START Working data

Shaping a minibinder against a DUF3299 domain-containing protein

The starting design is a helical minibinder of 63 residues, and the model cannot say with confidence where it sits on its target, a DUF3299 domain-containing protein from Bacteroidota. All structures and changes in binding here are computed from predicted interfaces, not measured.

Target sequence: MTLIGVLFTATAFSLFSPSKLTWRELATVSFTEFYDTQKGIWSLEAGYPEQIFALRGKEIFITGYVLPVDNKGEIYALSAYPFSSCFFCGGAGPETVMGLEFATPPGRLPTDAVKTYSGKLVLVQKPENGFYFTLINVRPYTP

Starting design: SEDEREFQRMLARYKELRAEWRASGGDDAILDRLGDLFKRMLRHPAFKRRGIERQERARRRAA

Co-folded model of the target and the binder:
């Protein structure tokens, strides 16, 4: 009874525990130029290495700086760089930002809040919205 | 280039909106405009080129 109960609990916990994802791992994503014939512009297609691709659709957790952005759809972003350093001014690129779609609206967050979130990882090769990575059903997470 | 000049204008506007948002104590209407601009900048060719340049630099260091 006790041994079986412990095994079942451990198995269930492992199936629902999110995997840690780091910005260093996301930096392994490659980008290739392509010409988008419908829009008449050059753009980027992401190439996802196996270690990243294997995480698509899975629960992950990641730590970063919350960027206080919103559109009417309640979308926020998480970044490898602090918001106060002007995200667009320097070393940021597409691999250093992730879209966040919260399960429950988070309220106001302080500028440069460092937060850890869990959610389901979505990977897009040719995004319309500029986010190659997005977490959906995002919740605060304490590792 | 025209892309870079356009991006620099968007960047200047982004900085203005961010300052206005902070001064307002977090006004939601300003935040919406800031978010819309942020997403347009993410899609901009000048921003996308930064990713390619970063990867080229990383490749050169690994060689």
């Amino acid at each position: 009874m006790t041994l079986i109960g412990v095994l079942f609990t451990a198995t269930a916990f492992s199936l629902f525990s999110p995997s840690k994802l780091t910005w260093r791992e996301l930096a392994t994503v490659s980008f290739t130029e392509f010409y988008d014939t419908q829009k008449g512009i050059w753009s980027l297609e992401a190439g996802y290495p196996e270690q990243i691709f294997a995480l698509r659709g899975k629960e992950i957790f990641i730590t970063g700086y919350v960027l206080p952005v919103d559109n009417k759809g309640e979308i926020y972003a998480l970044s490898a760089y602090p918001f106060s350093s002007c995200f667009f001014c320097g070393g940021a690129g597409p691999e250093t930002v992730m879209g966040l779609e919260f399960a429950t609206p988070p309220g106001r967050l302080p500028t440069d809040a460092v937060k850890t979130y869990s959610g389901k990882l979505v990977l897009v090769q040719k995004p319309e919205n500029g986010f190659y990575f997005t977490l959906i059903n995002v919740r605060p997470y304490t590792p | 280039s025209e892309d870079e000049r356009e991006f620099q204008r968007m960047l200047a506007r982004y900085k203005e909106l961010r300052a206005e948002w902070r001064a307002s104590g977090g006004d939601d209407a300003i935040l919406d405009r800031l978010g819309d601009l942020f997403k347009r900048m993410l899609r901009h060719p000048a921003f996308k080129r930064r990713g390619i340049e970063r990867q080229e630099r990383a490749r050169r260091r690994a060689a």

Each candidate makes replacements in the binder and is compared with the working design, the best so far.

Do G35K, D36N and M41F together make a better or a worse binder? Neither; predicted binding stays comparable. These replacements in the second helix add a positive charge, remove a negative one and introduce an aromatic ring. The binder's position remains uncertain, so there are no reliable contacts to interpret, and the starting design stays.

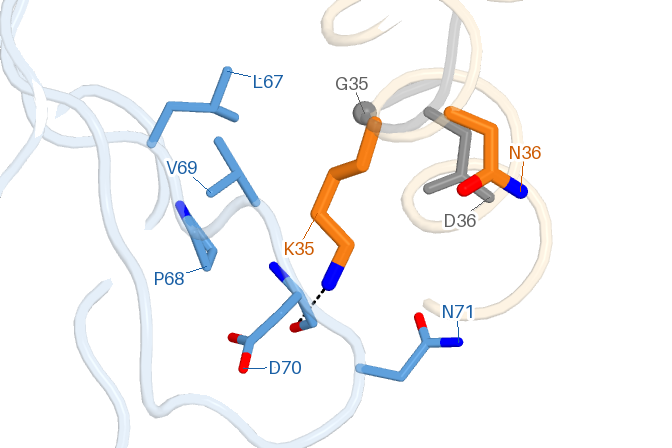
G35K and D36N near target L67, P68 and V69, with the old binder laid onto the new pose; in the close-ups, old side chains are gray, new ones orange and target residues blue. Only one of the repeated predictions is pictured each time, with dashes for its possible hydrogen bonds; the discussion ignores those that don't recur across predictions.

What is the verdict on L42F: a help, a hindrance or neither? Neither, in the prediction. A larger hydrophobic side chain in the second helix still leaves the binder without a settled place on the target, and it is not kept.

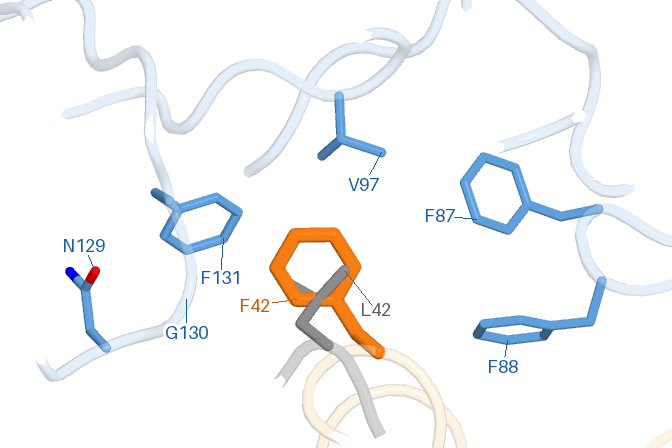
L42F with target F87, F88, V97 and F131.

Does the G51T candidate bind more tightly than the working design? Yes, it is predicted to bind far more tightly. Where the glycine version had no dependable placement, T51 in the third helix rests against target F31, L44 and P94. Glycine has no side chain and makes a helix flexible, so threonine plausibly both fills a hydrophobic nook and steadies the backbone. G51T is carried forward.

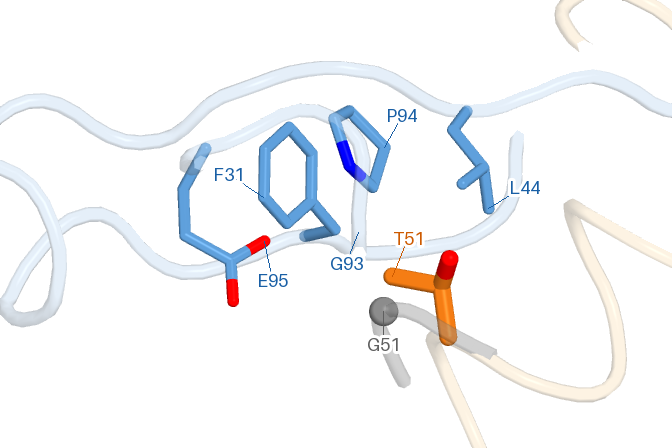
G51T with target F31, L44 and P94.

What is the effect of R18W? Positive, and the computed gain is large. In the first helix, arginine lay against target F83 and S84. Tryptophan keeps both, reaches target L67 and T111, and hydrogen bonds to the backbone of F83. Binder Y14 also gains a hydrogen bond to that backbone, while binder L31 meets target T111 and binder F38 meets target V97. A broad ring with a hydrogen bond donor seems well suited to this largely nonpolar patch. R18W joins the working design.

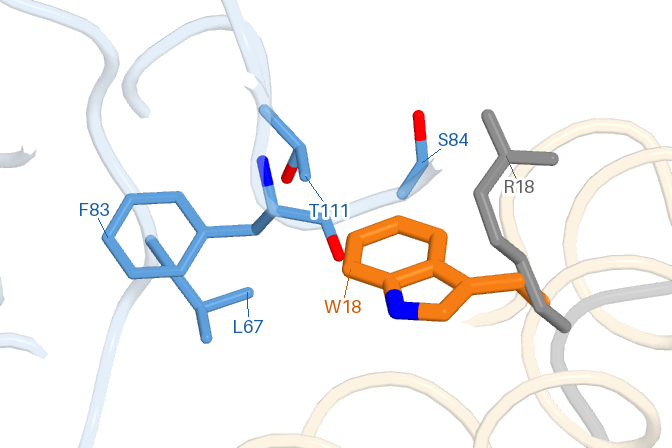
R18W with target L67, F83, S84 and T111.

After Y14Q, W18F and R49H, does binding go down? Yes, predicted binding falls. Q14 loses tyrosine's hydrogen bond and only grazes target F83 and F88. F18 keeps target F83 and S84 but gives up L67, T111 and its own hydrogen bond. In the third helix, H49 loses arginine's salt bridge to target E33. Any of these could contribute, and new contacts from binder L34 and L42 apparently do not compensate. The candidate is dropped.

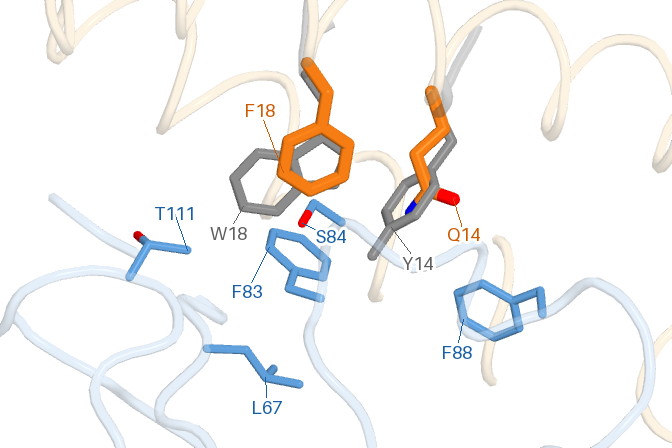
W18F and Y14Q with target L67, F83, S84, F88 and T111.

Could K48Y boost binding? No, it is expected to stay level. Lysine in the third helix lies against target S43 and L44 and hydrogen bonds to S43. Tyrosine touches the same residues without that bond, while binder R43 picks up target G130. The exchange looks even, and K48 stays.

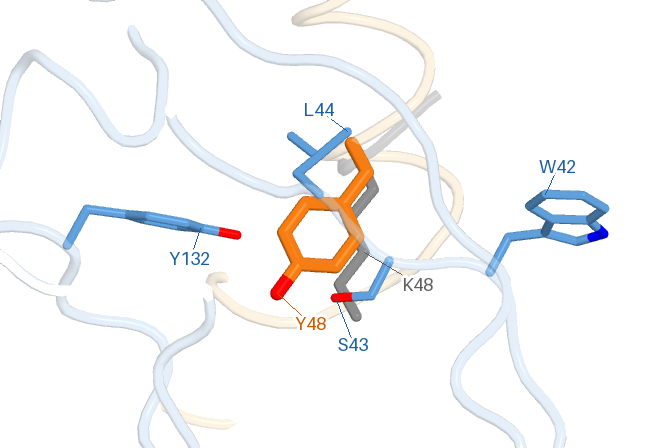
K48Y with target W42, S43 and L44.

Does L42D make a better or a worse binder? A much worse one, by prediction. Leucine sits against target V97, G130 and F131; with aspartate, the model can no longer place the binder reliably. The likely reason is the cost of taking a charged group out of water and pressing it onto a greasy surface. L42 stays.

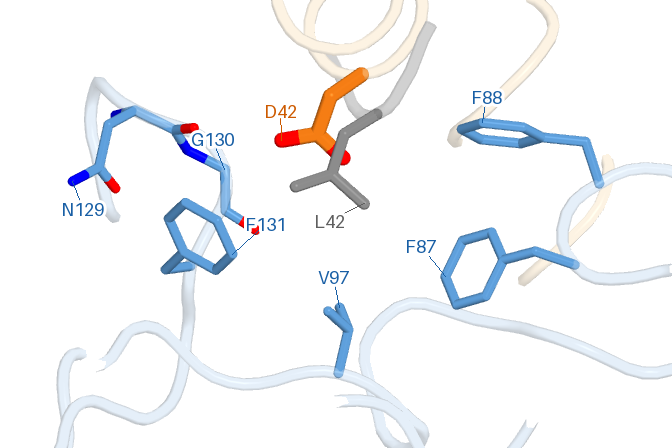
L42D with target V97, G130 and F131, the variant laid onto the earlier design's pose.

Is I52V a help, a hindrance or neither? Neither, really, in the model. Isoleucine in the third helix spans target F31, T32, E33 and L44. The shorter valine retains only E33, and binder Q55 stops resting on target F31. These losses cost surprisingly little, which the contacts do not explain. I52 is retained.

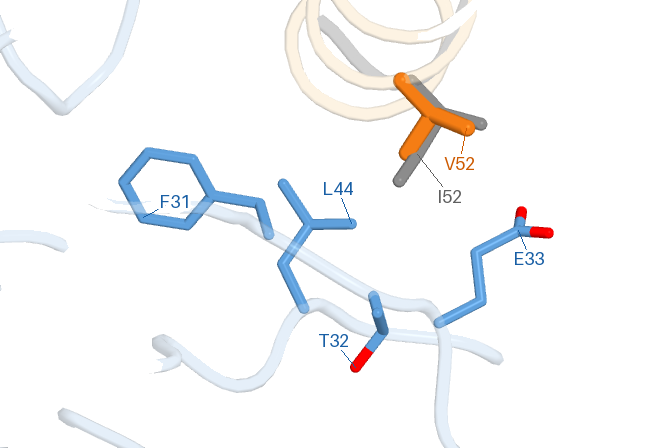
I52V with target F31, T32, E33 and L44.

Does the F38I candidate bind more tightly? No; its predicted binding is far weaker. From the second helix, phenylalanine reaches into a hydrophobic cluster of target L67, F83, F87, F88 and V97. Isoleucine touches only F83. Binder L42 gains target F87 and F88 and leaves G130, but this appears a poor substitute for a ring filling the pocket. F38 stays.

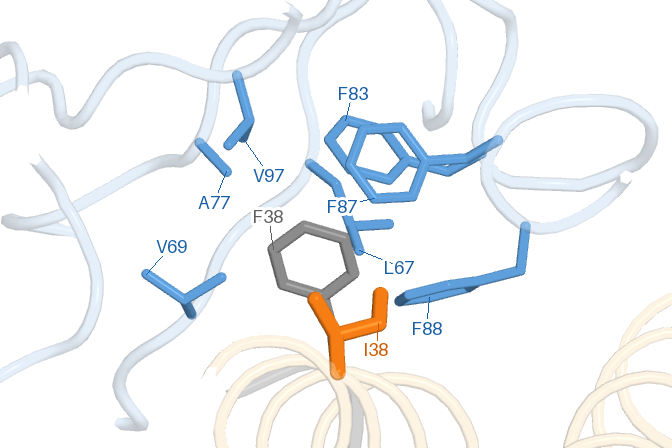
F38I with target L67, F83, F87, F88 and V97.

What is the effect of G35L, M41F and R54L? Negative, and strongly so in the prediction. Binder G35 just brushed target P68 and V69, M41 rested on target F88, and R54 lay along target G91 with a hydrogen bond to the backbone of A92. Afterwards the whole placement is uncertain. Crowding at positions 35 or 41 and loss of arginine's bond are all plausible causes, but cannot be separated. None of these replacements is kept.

END Working data

**What the task requires:** Across the entries above, state how many lines include the string "leaves", with no other text.

**Answer to this task:** 2